„Mythos Bildung – die ungerechte Gesellschaft, ihr Bildungssystem und seine Zukunft“ von Aladin El-Mafalaani

Buchempfehlung von Cornelia Fiebiger

Ausgangspunkt der Überlegung El-Mafaalanis ist der verbreitete Glaube, Bildung könne oder müsse alle Probleme lösen.
Die Chancenungleichheit im deutschen Schulsystem beschreibt er als systematisch. Die Folgen schildert er differenzierter, als man es gewohnt ist und überraschend.
Er kennt das deutsche Bildungssystem aus mehreren beruflichen und privaten Perspektiven und veröffentlichte „Mythos Bildung“ als Professor für Erziehungswissenschaft in NRW.
Warum ist das Buch für Grundbildungsakteure in der Erwachsenenbildung interessant?
Zunächst setzt er sich mit dem Begriff „Bildung“ auseinander und packt den Leser bei seinen Vorurteilen, wenn er plakativ Ober- und Unterschichtenzuweisungen oder Bildungsferne beschreibt, um das Dilemma der Begriffsbestimmung zu illustrieren.
Es geht durchgehend um die Chancenungleichheit, die aus seiner Sicht nicht mit Gleichbehandlung in der Schule beantwortet werden kann. Daher sieht er das Bildungssystem nicht als Lösung, sondern als Bestandteil des Problems, denn hier werden Machtstrukturen reproduziert.

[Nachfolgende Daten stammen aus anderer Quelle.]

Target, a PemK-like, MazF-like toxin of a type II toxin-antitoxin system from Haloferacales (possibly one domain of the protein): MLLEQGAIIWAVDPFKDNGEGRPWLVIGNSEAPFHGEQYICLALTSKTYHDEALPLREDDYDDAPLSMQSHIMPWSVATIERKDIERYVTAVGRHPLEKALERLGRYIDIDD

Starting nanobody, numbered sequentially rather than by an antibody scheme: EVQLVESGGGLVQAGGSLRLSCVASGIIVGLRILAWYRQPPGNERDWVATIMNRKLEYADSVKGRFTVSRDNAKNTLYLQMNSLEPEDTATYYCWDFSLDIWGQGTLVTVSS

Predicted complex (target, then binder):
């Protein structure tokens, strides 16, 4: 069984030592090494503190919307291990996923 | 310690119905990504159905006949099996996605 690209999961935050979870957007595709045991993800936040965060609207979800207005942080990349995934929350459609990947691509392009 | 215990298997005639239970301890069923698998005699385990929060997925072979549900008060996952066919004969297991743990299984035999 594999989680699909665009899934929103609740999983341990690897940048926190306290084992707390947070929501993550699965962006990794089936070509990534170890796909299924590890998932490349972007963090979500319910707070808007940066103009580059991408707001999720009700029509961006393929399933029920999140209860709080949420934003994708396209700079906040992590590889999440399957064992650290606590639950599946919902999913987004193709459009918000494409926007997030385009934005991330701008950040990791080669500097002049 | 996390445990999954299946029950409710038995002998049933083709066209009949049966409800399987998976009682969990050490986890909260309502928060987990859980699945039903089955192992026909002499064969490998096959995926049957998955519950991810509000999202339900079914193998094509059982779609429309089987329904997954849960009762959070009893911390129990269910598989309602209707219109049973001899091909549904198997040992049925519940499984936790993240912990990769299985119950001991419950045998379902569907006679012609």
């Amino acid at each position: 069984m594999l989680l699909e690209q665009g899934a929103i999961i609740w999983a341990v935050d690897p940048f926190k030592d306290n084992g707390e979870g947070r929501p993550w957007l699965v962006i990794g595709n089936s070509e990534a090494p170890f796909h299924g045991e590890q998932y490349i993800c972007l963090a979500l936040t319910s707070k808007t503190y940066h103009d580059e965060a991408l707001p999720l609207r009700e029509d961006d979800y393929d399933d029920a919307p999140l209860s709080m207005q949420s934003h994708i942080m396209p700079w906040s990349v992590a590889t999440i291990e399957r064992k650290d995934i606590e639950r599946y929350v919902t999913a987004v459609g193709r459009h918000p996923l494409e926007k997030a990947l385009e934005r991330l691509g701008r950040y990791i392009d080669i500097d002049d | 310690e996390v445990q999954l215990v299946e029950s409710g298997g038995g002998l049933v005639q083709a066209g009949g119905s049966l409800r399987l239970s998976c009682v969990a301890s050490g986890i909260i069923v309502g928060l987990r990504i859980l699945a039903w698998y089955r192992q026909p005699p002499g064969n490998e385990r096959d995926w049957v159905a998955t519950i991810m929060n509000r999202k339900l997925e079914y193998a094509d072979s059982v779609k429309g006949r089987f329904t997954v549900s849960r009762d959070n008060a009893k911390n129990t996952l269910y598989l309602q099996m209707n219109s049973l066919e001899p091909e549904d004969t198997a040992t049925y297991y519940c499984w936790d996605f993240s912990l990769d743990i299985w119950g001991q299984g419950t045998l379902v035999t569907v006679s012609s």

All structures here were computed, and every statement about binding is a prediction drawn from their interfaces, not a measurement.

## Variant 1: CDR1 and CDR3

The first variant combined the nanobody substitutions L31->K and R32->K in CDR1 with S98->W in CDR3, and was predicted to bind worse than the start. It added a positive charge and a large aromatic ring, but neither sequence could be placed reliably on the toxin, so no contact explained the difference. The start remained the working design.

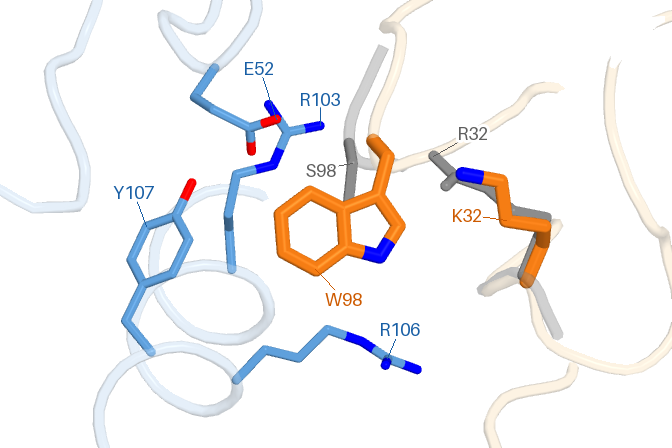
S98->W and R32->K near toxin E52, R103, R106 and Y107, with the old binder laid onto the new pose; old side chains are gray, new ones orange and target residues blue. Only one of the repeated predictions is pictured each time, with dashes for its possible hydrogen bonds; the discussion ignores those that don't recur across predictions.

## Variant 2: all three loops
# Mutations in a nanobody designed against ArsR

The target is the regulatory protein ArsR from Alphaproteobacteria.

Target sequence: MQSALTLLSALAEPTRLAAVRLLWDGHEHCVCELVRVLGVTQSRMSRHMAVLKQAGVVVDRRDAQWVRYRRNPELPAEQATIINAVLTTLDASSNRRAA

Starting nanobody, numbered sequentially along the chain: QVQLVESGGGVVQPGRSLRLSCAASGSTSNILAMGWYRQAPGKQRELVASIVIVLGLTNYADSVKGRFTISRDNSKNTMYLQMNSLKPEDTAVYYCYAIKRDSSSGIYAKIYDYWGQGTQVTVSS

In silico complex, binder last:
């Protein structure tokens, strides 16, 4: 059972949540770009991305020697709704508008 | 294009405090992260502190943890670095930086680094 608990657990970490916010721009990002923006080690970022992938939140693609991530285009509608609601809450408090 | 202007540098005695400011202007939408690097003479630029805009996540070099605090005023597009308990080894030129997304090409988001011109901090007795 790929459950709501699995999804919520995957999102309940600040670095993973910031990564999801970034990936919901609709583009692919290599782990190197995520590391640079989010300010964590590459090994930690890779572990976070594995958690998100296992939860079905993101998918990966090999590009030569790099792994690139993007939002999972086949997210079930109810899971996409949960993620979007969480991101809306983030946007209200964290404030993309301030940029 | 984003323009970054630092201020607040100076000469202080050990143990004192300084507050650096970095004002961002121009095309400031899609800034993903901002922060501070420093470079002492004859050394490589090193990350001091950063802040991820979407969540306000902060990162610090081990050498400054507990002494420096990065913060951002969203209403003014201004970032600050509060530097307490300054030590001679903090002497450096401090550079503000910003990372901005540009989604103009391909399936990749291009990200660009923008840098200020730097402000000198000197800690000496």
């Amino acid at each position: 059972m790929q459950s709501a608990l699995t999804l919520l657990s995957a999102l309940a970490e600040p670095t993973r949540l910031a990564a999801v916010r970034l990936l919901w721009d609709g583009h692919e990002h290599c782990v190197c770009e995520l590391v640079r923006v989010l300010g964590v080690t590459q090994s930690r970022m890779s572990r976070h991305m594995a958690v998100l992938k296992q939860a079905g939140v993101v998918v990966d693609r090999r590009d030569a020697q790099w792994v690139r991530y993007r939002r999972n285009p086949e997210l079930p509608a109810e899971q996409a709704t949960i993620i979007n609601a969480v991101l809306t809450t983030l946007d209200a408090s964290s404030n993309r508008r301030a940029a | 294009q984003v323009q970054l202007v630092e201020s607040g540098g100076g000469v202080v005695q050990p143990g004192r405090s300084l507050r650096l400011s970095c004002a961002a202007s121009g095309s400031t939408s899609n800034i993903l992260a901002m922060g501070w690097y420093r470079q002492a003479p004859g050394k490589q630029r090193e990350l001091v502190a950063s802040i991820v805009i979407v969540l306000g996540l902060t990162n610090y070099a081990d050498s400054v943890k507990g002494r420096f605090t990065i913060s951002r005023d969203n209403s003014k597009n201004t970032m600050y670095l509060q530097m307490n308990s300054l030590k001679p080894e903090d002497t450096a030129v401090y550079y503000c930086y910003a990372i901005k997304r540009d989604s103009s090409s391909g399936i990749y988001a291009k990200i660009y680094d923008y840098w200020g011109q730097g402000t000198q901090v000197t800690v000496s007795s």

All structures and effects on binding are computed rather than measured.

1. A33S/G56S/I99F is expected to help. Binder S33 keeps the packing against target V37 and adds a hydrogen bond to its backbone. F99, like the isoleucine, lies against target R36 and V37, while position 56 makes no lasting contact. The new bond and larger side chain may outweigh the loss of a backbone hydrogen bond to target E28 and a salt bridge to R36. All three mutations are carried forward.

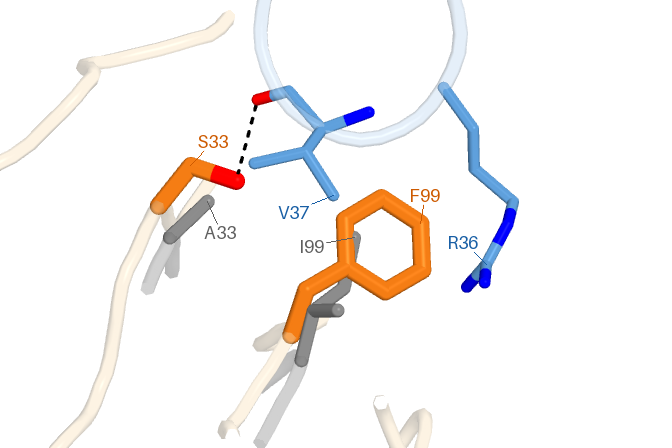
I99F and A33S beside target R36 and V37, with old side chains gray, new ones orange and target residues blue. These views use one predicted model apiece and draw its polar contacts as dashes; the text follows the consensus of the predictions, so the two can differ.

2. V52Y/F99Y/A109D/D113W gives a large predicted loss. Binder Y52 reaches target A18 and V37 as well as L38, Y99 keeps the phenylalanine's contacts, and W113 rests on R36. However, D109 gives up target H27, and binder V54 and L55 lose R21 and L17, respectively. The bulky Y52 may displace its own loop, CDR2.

Alle in der Grundbildung Tätigen kennen die Geschichten der prekären Lebenslagen von Teilnehmerinnen, die sie daran hindern, Kraft für Entwicklungsprozesse oder Lernaufgaben aufzubringen. Diese Beobachtung macht El-Mafaalani auch bei Kindern, denen die Kraft und die Ressourcen zum Lernen fehlen.
Ein besonders aufschlussreicher Denkansatz in diesem Zusammenhang ist das Habitus Konzept von P.J. Bourdieu und die damit zusammenhängenden milieuspezifischen Verhaltensweisen in Bezug auf Lernen, Lebensgestaltung, Kommunikation, die Rolle von Bildung, die Voraussetzungen für Bildung usw.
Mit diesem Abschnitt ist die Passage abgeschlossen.